We have limited information about the two suspects in the San Bernardino shootings. We have a lot of information about suspects in past mass shootings. John Cohen has spent much of his career trying to find the patterns. He was the counterterrorism coordinator at the U.S. Department of Homeland Security until a few months ago. He's now a professor at Rutgers University. He's been researching why people carry out mass attacks, and he's on the line. Welcome to the program, John.

JOHN COHEN: Good morning, Linda and Steve.

INSKEEP: What kinds of patterns have you found?

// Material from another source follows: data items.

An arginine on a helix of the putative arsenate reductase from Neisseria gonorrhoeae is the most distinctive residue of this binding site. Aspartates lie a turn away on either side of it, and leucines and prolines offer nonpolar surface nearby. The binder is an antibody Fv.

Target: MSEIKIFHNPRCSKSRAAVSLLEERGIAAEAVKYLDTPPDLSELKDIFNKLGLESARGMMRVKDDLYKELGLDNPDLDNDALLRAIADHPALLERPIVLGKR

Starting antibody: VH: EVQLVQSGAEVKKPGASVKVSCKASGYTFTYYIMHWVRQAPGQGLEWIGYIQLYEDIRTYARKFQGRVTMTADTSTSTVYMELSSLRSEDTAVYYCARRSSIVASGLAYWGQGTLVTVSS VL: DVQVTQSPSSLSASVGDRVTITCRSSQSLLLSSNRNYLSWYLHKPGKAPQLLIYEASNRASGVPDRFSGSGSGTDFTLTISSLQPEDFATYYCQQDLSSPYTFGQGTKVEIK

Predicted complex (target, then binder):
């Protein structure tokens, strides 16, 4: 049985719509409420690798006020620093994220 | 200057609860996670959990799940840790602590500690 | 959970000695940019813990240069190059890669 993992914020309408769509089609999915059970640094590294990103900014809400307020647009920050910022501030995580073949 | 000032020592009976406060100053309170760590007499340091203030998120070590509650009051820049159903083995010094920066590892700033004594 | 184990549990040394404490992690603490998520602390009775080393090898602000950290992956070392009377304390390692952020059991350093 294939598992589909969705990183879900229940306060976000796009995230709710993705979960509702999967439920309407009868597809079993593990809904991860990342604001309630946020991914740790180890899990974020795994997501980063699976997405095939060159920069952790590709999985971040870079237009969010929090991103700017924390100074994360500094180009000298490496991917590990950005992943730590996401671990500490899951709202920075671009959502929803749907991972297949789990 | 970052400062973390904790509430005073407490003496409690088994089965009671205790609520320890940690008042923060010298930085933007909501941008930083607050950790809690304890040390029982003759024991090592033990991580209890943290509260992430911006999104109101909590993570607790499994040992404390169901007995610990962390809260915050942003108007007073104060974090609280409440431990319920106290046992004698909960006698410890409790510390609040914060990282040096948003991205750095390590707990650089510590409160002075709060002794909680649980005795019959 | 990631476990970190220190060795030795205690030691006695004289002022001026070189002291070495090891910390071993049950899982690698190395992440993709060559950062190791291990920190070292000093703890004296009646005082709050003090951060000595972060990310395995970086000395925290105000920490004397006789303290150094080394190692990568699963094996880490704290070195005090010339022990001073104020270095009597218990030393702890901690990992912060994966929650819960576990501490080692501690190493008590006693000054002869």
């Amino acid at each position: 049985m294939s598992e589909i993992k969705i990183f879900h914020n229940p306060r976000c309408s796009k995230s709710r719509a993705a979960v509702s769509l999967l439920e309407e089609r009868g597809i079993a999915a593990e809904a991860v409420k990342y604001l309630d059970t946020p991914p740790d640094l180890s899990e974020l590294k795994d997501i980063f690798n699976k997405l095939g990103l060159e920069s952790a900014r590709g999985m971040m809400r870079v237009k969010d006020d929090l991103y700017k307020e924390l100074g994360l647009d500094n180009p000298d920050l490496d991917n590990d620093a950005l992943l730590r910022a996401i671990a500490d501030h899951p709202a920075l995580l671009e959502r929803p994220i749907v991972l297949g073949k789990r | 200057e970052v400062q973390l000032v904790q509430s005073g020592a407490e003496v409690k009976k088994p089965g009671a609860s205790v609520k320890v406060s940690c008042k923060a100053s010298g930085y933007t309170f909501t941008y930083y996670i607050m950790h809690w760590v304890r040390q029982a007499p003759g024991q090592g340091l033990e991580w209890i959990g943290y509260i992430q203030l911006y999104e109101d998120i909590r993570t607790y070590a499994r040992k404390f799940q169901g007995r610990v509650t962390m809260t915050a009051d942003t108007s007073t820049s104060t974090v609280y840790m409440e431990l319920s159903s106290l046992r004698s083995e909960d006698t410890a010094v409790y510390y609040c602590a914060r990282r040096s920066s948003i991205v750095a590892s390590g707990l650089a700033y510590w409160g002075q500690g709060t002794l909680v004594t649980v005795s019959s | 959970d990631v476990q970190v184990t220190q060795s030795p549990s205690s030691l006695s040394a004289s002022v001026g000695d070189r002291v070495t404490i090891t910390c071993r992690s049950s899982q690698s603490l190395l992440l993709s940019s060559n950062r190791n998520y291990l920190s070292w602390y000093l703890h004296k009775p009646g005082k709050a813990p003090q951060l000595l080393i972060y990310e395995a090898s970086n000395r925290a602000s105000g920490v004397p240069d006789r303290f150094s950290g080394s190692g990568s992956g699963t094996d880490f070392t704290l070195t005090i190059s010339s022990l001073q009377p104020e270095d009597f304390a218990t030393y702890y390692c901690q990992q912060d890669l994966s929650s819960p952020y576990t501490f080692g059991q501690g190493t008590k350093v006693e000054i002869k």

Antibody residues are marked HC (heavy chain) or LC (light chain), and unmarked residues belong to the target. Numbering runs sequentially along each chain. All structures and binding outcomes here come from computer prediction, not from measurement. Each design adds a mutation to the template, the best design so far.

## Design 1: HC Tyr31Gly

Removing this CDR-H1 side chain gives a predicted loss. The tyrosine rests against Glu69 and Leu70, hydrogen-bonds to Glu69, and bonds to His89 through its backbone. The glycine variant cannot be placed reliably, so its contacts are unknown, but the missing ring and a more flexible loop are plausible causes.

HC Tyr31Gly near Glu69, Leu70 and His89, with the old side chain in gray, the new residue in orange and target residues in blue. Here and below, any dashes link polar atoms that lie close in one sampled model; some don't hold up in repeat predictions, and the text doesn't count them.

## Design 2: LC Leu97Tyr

COHEN: Well, as we've looked at past attacks and put aside, for the purposes of the research, the motive behind the attack, what we found is that whether the attacker's inspired by extremist ideology, whether the attacker is acting on behalf of some other perceived grievance, there seems to be a common psychological or life experience profile.

INSKEEP: What is it?

COHEN: They seem to be people who come from dysfunctional families, who feel disconnected from the community, who have suffered a series of life failures. They may have some criminal history or some history of mental health issues. But more - most importantly, they are in search for some sense of meaning, whether it is by gravitating towards some ideology - and recently we've seen a number of people gravitating towards the ideology of groups like ISIS or some other type of gravitating towards some group. But they're looking for something to give their life cause. And unfortunately, what we have seen, in particular, over the past several years, is they seem - more and more people seem to be focusing on conducting mass casualty attacks as that mechanism for bringing purpose to their life.

INSKEEP: Are you saying that what comes first is the personal problems, and those ultimately may be more important than whatever political motive the shooter assigns to their actions later on?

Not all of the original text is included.